Bakanın açıklamasının aksine EMO’nun Bakanlığın verilerine dayanarak yaptığı hesaplamalara göre toplamda yaz saati uygulamasının kalıcılaştırıldığı kış dönemini kapsayan Kasım-Aralık 2016 ve Ocak-Şubat-Mart 2017 aylarında yaklaşık olarak 7 milyar kilovat saatlik fazladan enerji tüketiminin ortaya çıktığını vurgulayan Mak, “Mesken kullanıcılarına uygulanan 1 kilovat saatlik elektrik bedeli olan 41 kuruş üzerinden hesaplandığında 2.8 milyar liralık bir maliyet ortaya çıkmıştır. Üstelik öğrencilerin, çalışanların kısacası halkın mağduriyetleri de cabasıdır. Küçük çocukların karanlıkta okula gitme korku ve telaşı da göz önüne alınmalıdır” diye konuştu.Bu gerçeklere rağmen, Enerji ve Tabii Kaynaklar Bakanı’nın Danıştay İdari Dava Daireleri Kurulu’nun Yaz Saati uygulamasını sürekli hale getiren Bakanlar Kurulu kararının yürütmesini durdurmasına ilişkin, “usul ile ilgili düzenlemeyi yapıp, aynı istikamette devam edeceğiz” dediğini hatırlatan Mak, “Enerji tasarrufu değil tam tersine israfa yol açan bu uygulamanın hukuki olmadığı da ortaya çıkmıştır. İktidarın bir an önce yaz saatini kalıcılaştırma dayatmasından vazgeçerek, Ekim ayının sonlarında saatleri 1 saat geri alması gerekmektedir” dedi.
“HUKUKSUZLUĞA SON VERİN!”
Konuyla ilgili yazılı açıklama yapan Mehmet Mak, “Yaz saati hukuksuzluğuna son verin” çağrısında bulundu.Enerji tasarrufuna değil tam tersine israfa yol açan yaz saati uygulamasının hukuka da aykırı olduğunun belirlendiğine işaret eden Mak, şunları söyledi:
“Yargı kararı gereği yaz saatinin kışın da uygulaması ortadan kalkmıştır. İktidar bir an evvel yaz saatini kalıcılaştırma dayatmasından vazgeçerek, Ekim ayının sonlarında saatleri 1 saat geri almalıdır.

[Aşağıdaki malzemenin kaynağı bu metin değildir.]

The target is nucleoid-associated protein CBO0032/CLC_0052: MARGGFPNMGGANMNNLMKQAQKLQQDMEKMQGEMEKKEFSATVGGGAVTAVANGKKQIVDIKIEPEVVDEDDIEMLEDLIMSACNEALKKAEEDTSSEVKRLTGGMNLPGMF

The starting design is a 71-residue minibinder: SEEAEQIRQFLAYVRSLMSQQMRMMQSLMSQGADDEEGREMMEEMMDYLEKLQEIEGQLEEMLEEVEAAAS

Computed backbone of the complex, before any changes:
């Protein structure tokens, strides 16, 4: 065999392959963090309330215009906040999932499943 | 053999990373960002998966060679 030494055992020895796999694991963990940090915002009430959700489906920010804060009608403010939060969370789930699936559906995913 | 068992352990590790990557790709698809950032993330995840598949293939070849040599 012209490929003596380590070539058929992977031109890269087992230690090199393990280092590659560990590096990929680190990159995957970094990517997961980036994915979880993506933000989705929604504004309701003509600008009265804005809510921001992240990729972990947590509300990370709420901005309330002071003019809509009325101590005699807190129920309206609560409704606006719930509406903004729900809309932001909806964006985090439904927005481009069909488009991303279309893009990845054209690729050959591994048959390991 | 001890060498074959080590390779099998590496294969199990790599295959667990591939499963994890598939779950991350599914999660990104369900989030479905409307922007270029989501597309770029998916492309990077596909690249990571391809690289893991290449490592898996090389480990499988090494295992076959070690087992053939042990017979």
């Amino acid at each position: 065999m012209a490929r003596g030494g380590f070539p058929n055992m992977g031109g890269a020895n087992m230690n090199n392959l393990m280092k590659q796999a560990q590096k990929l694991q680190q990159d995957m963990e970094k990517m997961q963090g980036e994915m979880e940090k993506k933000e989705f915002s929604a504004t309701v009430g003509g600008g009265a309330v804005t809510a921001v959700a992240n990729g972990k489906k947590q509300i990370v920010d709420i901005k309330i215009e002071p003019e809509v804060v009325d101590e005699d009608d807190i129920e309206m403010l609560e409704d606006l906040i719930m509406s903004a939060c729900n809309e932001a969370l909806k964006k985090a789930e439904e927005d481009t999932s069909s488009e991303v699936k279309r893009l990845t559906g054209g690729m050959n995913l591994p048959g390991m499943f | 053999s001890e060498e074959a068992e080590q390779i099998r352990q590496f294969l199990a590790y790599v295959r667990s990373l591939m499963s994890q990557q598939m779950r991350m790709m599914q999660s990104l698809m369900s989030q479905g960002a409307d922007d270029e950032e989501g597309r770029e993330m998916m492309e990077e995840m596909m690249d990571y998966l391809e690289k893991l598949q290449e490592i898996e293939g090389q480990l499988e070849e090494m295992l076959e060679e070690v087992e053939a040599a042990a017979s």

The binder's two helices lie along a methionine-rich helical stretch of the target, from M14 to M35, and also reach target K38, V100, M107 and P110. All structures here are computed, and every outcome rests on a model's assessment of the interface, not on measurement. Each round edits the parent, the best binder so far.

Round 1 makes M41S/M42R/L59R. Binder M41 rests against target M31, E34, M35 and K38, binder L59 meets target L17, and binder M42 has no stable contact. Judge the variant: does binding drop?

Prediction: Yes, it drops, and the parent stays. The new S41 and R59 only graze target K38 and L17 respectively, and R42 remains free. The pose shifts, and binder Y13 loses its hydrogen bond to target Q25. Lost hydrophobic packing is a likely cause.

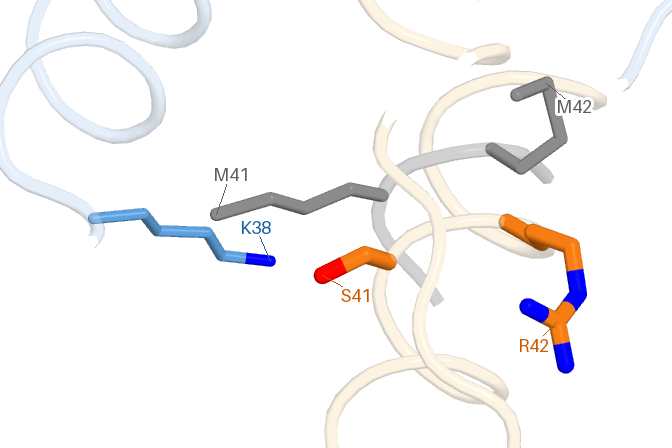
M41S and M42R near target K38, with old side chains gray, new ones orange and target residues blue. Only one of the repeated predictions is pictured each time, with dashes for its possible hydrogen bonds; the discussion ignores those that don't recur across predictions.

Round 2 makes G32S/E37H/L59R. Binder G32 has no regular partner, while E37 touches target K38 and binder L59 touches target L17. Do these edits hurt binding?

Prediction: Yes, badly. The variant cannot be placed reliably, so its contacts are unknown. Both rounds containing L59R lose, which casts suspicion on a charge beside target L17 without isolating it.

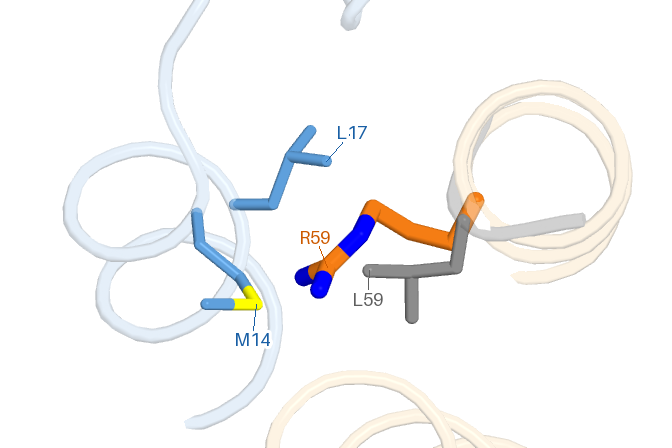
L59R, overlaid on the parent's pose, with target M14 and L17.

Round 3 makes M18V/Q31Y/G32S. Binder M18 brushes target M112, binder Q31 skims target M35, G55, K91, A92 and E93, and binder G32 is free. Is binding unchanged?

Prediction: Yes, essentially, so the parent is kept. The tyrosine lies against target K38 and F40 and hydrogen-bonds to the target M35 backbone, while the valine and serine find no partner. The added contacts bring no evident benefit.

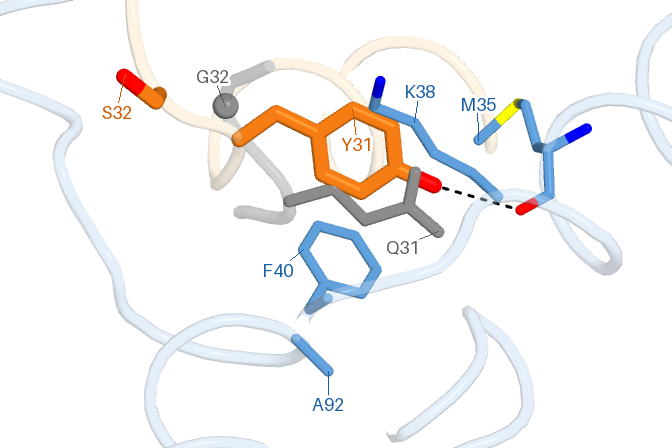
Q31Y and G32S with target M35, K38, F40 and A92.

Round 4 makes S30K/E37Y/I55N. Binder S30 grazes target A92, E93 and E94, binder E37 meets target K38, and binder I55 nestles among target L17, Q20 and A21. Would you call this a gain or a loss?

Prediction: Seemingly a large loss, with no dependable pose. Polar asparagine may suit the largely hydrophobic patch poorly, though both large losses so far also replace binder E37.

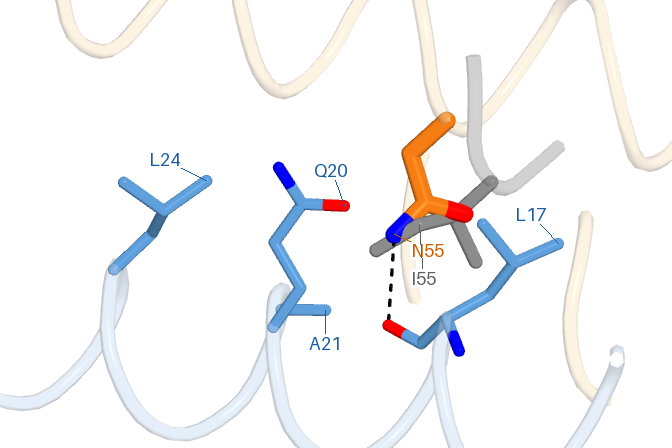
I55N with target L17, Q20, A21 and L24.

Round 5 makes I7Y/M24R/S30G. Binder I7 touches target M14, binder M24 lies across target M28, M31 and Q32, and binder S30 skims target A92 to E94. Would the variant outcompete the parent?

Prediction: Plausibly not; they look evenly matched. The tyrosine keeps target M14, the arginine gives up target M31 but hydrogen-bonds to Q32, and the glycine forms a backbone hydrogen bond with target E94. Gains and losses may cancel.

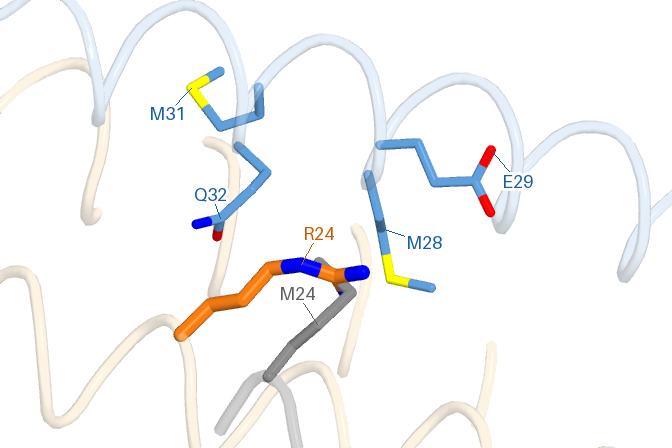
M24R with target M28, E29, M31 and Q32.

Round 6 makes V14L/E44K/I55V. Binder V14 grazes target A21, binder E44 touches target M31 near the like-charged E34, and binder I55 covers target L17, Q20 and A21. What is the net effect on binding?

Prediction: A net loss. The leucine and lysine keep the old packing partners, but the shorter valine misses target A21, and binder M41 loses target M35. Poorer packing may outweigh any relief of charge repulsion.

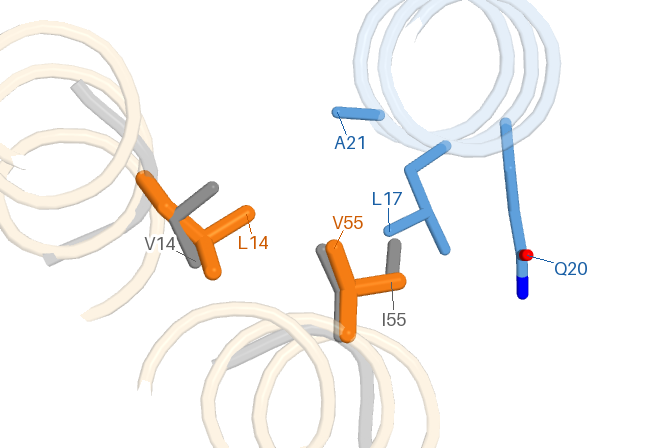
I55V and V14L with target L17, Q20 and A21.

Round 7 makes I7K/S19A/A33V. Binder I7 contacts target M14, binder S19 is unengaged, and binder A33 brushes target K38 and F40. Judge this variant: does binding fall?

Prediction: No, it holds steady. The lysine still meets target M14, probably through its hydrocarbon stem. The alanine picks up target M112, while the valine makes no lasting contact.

2016 yılı Ekim ayından itibaren kalıcı hale getirilen yaz saati uygulamasının enerji tüketim verilerine göre tasarruf sağlamadığı belirlenmiştir. EMO`nun resmi olarak açıklanan enerji tüketim verileri üzerinden bir önceki yılın aynı ayına göre yaptığı hesaplamada; 2016 yılının Kasım ayında yüzde 6.66; Aralık ayında yüzde 5.97 elektrik tüketim artışı kaydedildiği ortaya konulmuştur. Aralık 2016 ve Ocak 2017`de Türkiye`nin elektrik ihtiyacının karşılanamadığı doğalgaz ve elektrik üretim krizi yaşanmıştı. Bu nedenle bu aylardaki tüketim artışları, elektrik verilemediği için baskılanmıştır. Buna rağmen elektrik tüketim artışı Ocak 2017`de de yüzde 5.75 olmuştur. Artış oranı Şubat 2017`de yüzde 6.22, Mart 2017`de ise yüzde 6.43`e ulaşmıştır.